【新連載】建設産業構造の大転換と現場BIM「業界アップデート!マジで、やる。」建設産業構造の大転換と現場BIM〜脇役たちからの挑戦状〜(1)(1/2 ページ)

本連載では、野原ホールディングスの山崎芳治氏とM&F tecnicaの守屋正規氏が共著で、BIMを中心とした建設産業のトランスフォーメーションについて提言していく。設計BIMについては語られることも多いため、本連載では施工現場や建材の製造工程などを含めたサプライチェーンまで視野を広げて筆を進める。

» 2022年12月13日 10時00分 公開

建設業界のアップデートは待ったなし

 日本の建設業界は、就労者の高齢化と長時間×重労働が深刻化し、それらを起因として若年層からは不人気で、そこに追い打ちをかけるように期待の星であった外国人労働者も円安に伴い日本離れが起きつつある。まさにいま人手不足スパイラルが加速し、成り行き任せでは業界自体が立ち行かない日がもうそこまで来ている。そのことは、建設業界に身を置く誰もが頭では理解している。が、まだ腰が重い。

 まずは、改めて建設業界の現状を簡単におさらいしておこう。2030年には建設需要に対して、ベースライン成長の場合、建設技術者は6%の約3万2000人(内閣府予想の成長実現ケースを当てはめると10%の約6万人)、建設技能工は9%の約23万1000人(同14%の約36万4000人)が足りなくなると予想されている。

「建設技術者」のベースライン成長シナリオにおける需給ギャップ試算 出典:建設HR「建設技術者の2030年未来予測(2022年版)」
「建設技能工」のベースライン成長シナリオにおける需給ギャップ試算 出典:建設HR「建設技能工の2030年未来予測(2022年版)」

 筆者は、建設業で多くの中途社員採用の面接に立ち会っているが、「とにかく若い人から辞めていく」「なんとかそれを止めたいが1社だけの努力では無理」「しかも会社の動きも遅い」というネガティブな声を必ず耳にする。ゼネコン、サブコン、その他の出身者しかりである。学生の就職希望ランキングも、建設業は確実に年々順位を落としている。

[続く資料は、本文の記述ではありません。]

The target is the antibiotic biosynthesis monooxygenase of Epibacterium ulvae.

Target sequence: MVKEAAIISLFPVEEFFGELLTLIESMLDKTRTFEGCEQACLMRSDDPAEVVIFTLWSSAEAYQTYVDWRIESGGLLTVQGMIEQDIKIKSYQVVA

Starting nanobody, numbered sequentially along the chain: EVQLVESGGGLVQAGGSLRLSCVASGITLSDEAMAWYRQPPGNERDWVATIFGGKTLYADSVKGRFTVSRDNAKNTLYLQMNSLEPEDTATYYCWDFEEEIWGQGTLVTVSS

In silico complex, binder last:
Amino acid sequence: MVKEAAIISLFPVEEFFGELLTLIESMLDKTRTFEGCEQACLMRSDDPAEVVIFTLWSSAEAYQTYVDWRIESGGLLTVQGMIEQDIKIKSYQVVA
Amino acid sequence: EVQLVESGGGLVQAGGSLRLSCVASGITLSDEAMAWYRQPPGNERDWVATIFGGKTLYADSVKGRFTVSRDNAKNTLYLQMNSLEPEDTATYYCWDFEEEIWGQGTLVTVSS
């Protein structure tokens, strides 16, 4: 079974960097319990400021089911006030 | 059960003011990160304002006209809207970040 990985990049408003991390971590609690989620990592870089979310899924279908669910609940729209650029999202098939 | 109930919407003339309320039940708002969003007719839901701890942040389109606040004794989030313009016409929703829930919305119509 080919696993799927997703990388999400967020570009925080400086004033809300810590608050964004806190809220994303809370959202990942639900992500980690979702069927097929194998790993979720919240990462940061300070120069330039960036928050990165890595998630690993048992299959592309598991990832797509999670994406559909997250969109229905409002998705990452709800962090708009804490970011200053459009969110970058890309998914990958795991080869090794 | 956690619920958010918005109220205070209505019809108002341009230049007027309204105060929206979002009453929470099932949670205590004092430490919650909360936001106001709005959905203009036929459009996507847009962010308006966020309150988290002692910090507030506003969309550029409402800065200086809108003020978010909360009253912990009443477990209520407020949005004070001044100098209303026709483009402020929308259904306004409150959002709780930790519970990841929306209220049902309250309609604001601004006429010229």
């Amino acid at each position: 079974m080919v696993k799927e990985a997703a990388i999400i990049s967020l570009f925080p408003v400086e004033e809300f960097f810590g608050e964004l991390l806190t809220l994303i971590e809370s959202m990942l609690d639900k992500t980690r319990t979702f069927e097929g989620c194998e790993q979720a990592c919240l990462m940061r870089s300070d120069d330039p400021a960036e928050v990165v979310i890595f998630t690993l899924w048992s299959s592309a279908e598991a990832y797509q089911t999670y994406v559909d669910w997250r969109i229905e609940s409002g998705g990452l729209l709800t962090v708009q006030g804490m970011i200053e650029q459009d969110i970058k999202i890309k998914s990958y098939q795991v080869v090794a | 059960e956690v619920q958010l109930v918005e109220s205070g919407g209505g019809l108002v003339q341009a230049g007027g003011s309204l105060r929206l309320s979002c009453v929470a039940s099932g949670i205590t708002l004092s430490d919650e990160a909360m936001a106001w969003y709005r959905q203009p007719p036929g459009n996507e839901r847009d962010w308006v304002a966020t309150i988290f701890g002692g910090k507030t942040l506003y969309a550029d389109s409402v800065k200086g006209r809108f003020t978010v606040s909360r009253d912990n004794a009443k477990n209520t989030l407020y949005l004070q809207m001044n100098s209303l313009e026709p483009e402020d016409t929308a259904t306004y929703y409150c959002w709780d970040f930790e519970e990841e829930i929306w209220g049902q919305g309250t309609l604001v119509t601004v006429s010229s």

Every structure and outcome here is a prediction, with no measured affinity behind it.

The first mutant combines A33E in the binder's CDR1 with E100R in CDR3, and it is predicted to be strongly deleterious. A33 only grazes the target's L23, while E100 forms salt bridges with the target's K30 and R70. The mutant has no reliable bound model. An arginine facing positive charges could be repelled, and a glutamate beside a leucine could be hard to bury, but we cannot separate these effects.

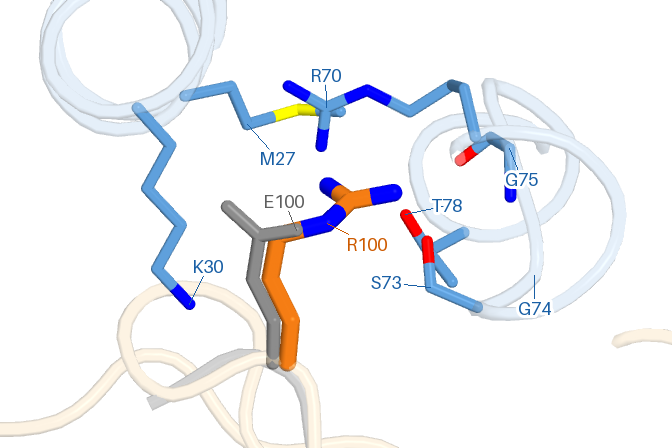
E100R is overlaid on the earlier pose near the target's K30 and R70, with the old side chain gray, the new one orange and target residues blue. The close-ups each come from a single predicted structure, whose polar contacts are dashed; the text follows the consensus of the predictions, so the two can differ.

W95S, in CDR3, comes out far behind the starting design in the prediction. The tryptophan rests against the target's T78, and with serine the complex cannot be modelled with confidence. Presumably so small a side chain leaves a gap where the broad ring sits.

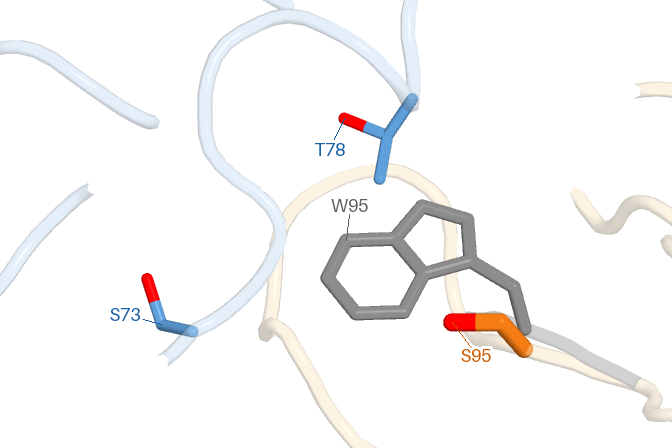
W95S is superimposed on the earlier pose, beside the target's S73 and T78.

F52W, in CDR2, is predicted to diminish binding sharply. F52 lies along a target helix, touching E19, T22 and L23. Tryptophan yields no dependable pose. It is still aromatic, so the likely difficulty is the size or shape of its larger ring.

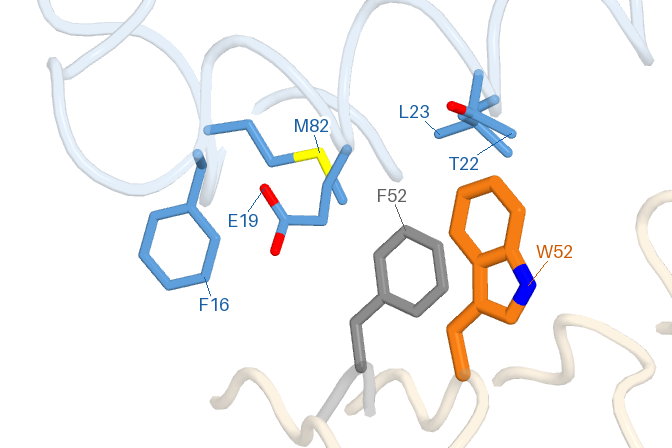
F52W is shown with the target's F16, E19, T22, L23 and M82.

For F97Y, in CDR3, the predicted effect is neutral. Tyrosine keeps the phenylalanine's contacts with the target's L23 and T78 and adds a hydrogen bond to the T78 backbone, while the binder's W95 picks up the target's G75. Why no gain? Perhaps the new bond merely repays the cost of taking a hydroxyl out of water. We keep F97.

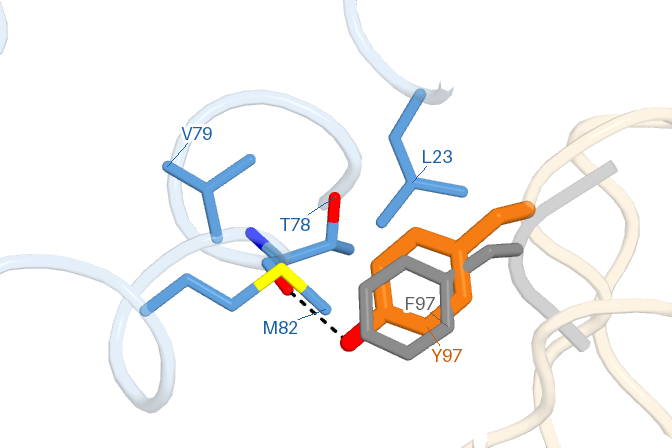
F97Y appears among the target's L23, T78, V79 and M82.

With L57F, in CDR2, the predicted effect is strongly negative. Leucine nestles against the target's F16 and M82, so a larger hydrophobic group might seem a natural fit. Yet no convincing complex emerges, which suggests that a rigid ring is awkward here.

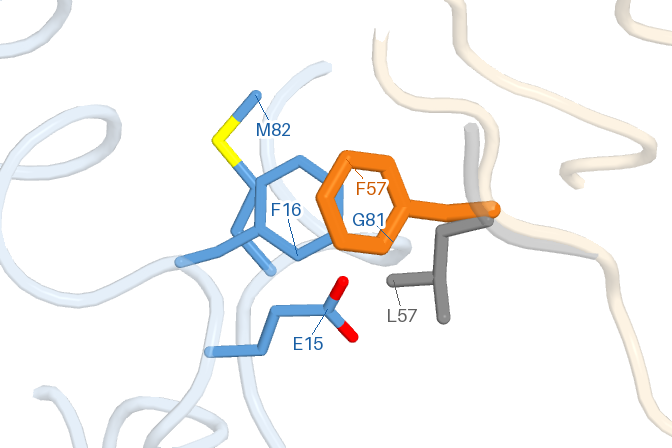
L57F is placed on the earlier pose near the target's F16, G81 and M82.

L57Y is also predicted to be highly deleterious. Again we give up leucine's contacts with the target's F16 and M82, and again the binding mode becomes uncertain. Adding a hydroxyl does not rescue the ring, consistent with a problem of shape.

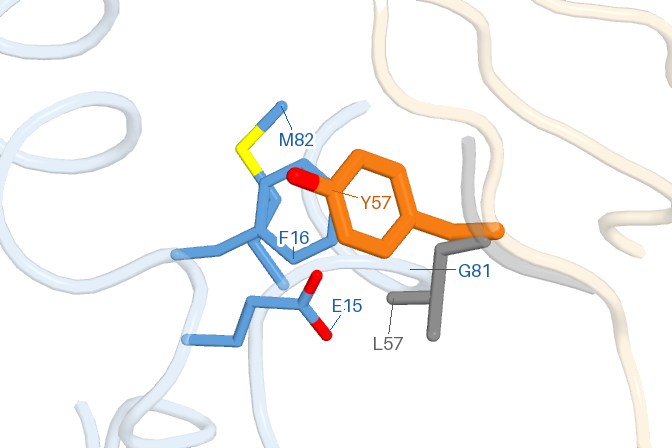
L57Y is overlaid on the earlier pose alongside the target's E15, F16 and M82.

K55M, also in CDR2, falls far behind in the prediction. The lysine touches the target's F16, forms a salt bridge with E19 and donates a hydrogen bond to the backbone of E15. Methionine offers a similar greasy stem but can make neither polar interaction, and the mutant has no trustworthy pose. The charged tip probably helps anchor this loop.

 4週8閉所/完全週休2日制への取り組みや2024年4月から建設業にも適用される時間外労働時間の上限規制により、ある程度は人材定着の力学が働くかもしれないが、生産性が今のまま変わらなければ全体効率は低下(工期の長期化)することになる。こうした実情を加味すれば、前述の建設需要に対する人手不足は、より悪化する可能性があるという前提に立つべきだろう。

 また、昨今は環境負荷削減が喫緊の問題であり、特にゼネコンは重要な経営課題とみなし施策を強化している。だが、業界全体を見渡すと現場の動きはまだ遅いと言わざるを得ない。

 さてここ数年は、「建設DX」サービスが業界内で活況を呈している。品質、安全、スケジュール、予算などの施工管理業務をサポートしてくれるサービスやドローンを使った測量、検査、ロボット搬送、ロボット施工などさまざまだ。業界を挙げた素晴らしい盛り上がりだが、その積み上げだけでは建設業界のDXは不十分だといえよう。なぜなら、建設とは、部分ではなく全体のプロセスであり、DX(Digital Transformation)とは改善ではなく変革、言わば「形質転換」であり、サナギが蝶になるかのごとくの“変身”だからだ。そう、従来の姿や在り方から、まるっきり変わってしまうことを指すのである。